Yet
is it not impossible that she may have more shapes than one. What else
is all that rank of things indifferent, wherein Truth may be on this
side or on the other, without being unlike herself? What but a vain
shadow else is the abolition of those ordinances, that hand-writing
nailed to the cross? What great purchase is this Christian liberty which
Paul so often boasts of? His doctrine is, that he who eats or eats not,
regards a day or regards it not, may do either to the Lord. How many
other things might be tolerated in peace, and left to conscience, had we
but charity, and were it not the chief stronghold of our hypocrisy to be
ever judging one another?
I fear yet this iron yoke of outward conformity hath left a slavish
print upon our necks; the ghost of a linen decency yet haunts us.
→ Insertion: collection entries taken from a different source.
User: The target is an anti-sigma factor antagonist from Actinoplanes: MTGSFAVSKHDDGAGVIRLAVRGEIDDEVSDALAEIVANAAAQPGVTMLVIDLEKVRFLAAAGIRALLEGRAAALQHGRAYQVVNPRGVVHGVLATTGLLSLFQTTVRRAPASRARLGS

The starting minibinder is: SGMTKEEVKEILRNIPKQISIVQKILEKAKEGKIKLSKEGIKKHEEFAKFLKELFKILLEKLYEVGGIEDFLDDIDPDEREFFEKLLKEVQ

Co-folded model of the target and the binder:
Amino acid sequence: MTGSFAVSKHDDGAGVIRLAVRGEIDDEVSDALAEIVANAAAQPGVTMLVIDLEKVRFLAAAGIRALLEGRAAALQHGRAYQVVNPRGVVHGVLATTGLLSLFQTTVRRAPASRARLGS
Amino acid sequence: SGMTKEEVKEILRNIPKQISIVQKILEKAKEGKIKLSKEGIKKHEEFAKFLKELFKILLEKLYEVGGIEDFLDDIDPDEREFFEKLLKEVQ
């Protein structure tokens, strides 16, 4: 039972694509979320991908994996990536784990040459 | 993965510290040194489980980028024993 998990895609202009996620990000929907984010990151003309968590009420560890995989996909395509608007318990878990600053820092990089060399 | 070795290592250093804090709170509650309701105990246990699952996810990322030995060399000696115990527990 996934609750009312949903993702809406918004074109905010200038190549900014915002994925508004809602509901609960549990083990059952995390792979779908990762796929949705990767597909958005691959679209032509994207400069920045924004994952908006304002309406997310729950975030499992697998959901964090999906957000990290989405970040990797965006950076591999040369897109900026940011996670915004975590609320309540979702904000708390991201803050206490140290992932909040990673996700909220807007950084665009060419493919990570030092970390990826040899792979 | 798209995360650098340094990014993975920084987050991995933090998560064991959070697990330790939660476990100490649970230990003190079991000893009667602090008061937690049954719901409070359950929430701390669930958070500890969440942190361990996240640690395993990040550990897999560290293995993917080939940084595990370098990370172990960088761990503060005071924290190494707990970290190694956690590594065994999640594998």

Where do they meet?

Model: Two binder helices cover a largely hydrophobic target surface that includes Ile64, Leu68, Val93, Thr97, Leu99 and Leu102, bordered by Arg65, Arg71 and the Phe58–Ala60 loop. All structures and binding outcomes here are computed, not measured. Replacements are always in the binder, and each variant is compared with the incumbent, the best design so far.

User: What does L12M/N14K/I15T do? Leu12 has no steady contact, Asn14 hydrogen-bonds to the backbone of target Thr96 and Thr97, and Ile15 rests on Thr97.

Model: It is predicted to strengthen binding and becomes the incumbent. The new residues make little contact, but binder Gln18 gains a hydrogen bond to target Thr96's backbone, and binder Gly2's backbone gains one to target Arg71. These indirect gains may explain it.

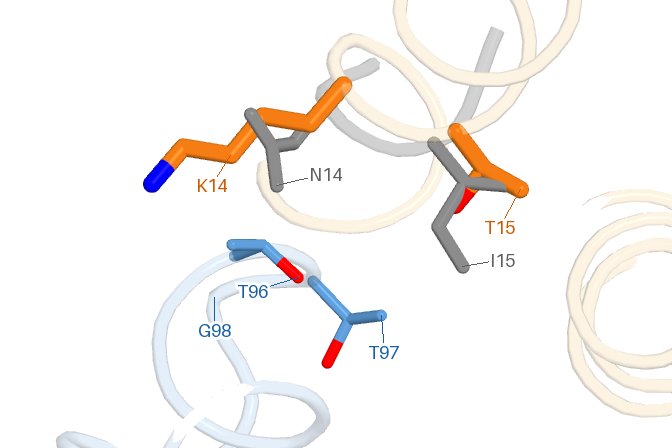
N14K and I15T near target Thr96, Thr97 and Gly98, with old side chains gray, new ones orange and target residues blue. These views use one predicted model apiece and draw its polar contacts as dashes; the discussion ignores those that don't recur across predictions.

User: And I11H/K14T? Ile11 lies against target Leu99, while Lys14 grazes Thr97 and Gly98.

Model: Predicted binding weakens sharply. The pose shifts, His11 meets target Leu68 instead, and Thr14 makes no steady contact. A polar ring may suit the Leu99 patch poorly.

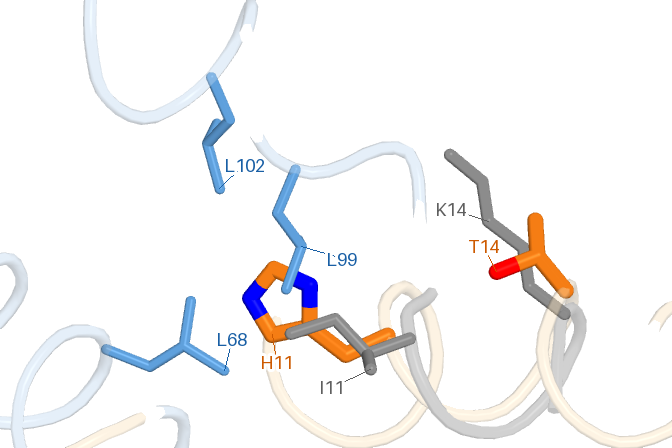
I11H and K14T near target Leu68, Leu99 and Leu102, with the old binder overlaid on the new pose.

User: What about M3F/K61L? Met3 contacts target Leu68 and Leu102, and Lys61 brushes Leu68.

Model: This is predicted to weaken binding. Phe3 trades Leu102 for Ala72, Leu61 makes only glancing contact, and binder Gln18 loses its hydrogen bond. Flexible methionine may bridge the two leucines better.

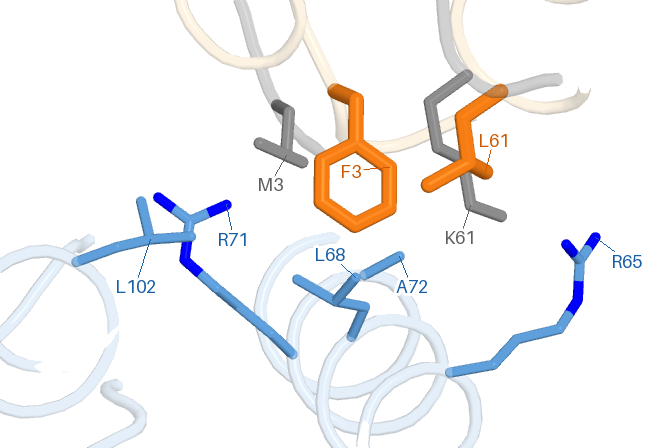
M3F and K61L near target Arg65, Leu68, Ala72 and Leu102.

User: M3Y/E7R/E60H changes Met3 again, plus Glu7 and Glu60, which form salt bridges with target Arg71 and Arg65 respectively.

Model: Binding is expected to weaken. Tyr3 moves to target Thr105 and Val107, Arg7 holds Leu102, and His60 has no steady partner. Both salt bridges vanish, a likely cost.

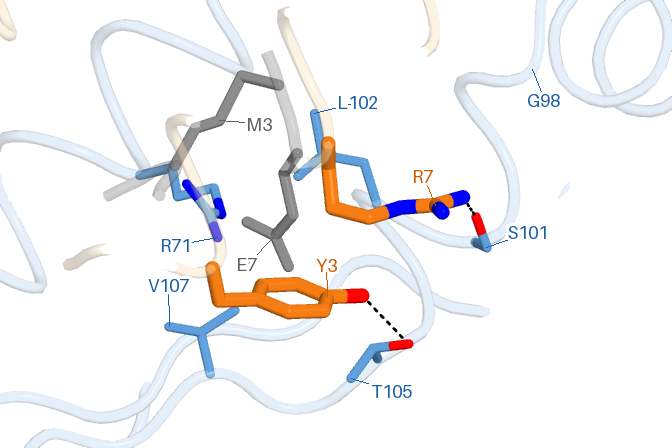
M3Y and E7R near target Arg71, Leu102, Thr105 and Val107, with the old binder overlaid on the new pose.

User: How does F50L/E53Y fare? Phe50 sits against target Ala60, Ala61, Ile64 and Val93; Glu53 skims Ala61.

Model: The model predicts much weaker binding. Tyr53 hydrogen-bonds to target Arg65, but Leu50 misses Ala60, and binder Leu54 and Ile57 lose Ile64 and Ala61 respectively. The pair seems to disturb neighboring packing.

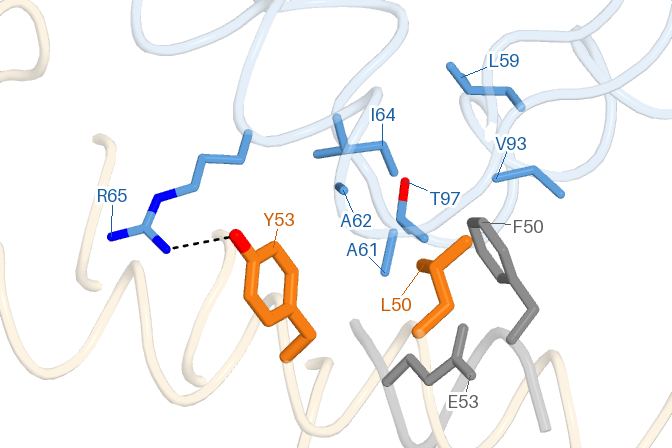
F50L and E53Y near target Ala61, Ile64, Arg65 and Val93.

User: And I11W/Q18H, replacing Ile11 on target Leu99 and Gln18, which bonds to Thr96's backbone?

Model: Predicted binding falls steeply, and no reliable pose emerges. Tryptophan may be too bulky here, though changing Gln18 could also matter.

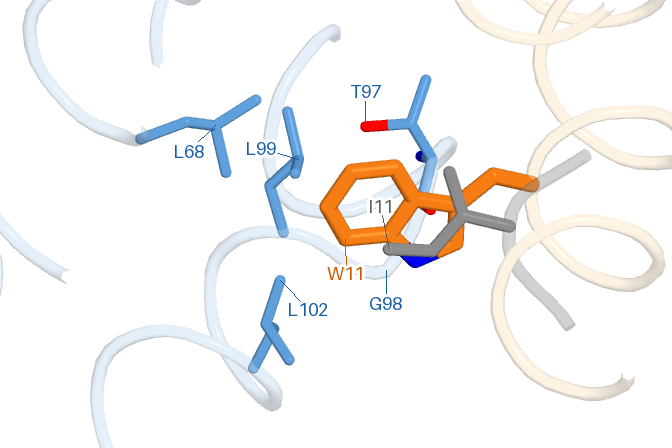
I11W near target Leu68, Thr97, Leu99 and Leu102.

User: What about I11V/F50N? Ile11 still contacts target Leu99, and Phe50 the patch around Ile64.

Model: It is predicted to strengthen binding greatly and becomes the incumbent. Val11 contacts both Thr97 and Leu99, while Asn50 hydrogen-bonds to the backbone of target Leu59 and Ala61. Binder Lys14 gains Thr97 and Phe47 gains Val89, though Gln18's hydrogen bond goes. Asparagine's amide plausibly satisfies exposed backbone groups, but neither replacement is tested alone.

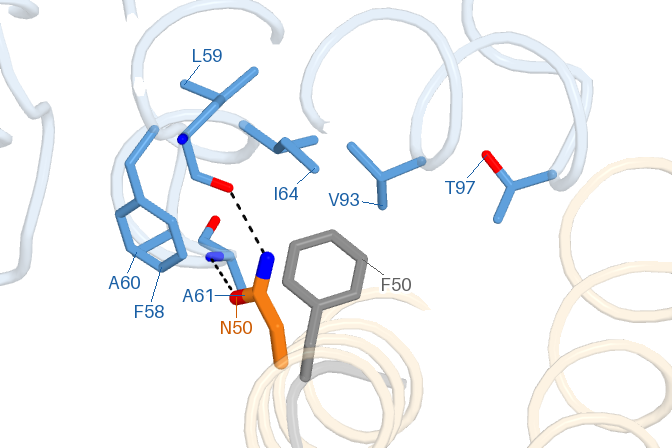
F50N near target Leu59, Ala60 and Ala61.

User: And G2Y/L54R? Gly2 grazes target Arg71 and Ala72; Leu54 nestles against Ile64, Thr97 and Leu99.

We stumble and are impatient at the least dividing of one visible
congregation from another, though it be not in fundamentals; and
through our forwardness to suppress, and our backwardness to recover
any enthralled piece of truth out of the gripe of custom, we care not to
keep truth separated from truth, which is the fiercest rent and disunion
of all. We do not see that, while we still affect by all means a rigid
external formality, we may as soon fall again into a gross conforming
stupidity, a stark and dead congealment of wood and hay and stubble,
forced and frozen together, which is more to the sudden degenerating of
a Church than many subdichotomies of petty schisms.